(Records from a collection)
Content starts
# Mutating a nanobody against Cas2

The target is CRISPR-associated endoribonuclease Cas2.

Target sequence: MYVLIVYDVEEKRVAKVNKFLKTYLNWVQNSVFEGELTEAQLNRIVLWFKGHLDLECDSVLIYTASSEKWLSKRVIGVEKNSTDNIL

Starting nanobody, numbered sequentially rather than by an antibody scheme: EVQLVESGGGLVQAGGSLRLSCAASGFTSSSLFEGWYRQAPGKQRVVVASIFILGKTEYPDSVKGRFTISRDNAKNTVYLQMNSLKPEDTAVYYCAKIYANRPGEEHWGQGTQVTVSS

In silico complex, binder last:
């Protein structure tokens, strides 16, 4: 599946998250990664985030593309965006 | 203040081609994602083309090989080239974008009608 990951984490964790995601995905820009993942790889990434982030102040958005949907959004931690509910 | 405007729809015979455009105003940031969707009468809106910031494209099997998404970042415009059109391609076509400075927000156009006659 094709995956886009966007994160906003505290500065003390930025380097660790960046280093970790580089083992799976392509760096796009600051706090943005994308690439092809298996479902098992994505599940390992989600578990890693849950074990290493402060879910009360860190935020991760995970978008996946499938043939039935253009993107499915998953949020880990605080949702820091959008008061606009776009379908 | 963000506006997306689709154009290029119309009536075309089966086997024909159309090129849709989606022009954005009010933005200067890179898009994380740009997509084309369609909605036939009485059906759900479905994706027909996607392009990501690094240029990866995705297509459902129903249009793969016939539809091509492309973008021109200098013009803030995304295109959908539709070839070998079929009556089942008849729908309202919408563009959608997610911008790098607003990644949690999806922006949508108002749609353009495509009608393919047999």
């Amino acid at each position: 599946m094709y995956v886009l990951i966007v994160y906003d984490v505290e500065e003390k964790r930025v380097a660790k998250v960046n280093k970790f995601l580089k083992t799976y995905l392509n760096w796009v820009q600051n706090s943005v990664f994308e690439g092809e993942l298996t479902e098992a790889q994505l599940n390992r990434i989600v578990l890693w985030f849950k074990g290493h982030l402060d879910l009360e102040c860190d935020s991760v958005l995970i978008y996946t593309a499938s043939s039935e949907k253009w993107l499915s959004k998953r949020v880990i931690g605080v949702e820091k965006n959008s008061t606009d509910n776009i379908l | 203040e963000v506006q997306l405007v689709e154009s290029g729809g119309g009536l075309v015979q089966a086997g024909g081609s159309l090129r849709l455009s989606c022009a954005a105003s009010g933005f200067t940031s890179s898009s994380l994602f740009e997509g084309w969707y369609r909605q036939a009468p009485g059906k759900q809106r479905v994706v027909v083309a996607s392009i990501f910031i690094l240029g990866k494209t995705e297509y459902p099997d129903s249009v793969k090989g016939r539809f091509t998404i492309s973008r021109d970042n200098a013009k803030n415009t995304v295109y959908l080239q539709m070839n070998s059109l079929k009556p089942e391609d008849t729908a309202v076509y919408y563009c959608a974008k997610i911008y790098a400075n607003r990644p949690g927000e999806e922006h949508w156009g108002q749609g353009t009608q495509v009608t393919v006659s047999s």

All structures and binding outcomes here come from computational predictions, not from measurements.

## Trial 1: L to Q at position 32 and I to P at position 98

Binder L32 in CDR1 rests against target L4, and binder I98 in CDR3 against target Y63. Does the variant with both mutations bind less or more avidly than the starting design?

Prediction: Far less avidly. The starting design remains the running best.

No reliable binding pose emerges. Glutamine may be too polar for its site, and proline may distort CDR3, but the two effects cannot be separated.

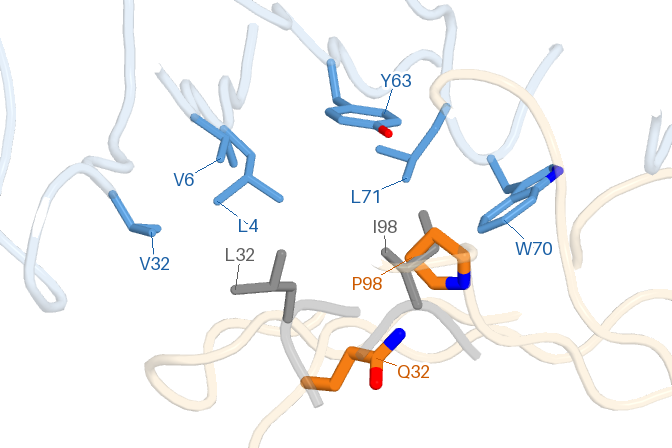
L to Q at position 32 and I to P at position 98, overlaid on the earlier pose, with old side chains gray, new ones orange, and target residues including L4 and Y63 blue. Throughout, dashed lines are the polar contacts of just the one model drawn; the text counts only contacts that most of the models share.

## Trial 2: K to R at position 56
Content ends
Carry over each record above character for character, with the pictures left out.

__PROBLEM SOLUTION__.
# Mutating a nanobody against Cas2

The target is CRISPR-associated endoribonuclease Cas2.

Target sequence: MYVLIVYDVEEKRVAKVNKFLKTYLNWVQNSVFEGELTEAQLNRIVLWFKGHLDLECDSVLIYTASSEKWLSKRVIGVEKNSTDNIL

Starting nanobody, numbered sequentially rather than by an antibody scheme: EVQLVESGGGLVQAGGSLRLSCAASGFTSSSLFEGWYRQAPGKQRVVVASIFILGKTEYPDSVKGRFTISRDNAKNTVYLQMNSLKPEDTAVYYCAKIYANRPGEEHWGQGTQVTVSS

In silico complex, binder last:
């Protein structure tokens, strides 16, 4: 599946998250990664985030593309965006 | 203040081609994602083309090989080239974008009608 990951984490964790995601995905820009993942790889990434982030102040958005949907959004931690509910 | 405007729809015979455009105003940031969707009468809106910031494209099997998404970042415009059109391609076509400075927000156009006659 094709995956886009966007994160906003505290500065003390930025380097660790960046280093970790580089083992799976392509760096796009600051706090943005994308690439092809298996479902098992994505599940390992989600578990890693849950074990290493402060879910009360860190935020991760995970978008996946499938043939039935253009993107499915998953949020880990605080949702820091959008008061606009776009379908 | 963000506006997306689709154009290029119309009536075309089966086997024909159309090129849709989606022009954005009010933005200067890179898009994380740009997509084309369609909605036939009485059906759900479905994706027909996607392009990501690094240029990866995705297509459902129903249009793969016939539809091509492309973008021109200098013009803030995304295109959908539709070839070998079929009556089942008849729908309202919408563009959608997610911008790098607003990644949690999806922006949508108002749609353009495509009608393919047999």
């Amino acid at each position: 599946m094709y995956v886009l990951i966007v994160y906003d984490v505290e500065e003390k964790r930025v380097a660790k998250v960046n280093k970790f995601l580089k083992t799976y995905l392509n760096w796009v820009q600051n706090s943005v990664f994308e690439g092809e993942l298996t479902e098992a790889q994505l599940n390992r990434i989600v578990l890693w985030f849950k074990g290493h982030l402060d879910l009360e102040c860190d935020s991760v958005l995970i978008y996946t593309a499938s043939s039935e949907k253009w993107l499915s959004k998953r949020v880990i931690g605080v949702e820091k965006n959008s008061t606009d509910n776009i379908l | 203040e963000v506006q997306l405007v689709e154009s290029g729809g119309g009536l075309v015979q089966a086997g024909g081609s159309l090129r849709l455009s989606c022009a954005a105003s009010g933005f200067t940031s890179s898009s994380l994602f740009e997509g084309w969707y369609r909605q036939a009468p009485g059906k759900q809106r479905v994706v027909v083309a996607s392009i990501f910031i690094l240029g990866k494209t995705e297509y459902p099997d129903s249009v793969k090989g016939r539809f091509t998404i492309s973008r021109d970042n200098a013009k803030n415009t995304v295109y959908l080239q539709m070839n070998s059109l079929k009556p089942e391609d008849t729908a309202v076509y919408y563009c959608a974008k997610i911008y790098a400075n607003r990644p949690g927000e999806e922006h949508w156009g108002q749609g353009t009608q495509v009608t393919v006659s047999s």

All structures and binding outcomes here come from computational predictions, not from measurements.

## Trial 1: L to Q at position 32 and I to P at position 98

Binder L32 in CDR1 rests against target L4, and binder I98 in CDR3 against target Y63. Does the variant with both mutations bind less or more avidly than the starting design?

Prediction: Far less avidly. The starting design remains the running best.

No reliable binding pose emerges. Glutamine may be too polar for its site, and proline may distort CDR3, but the two effects cannot be separated.

L to Q at position 32 and I to P at position 98, overlaid on the earlier pose, with old side chains gray, new ones orange, and target residues including L4 and Y63 blue. Throughout, dashed lines are the polar contacts of just the one model drawn; the text counts only contacts that most of the models share.

## Trial 2: K to R at position 56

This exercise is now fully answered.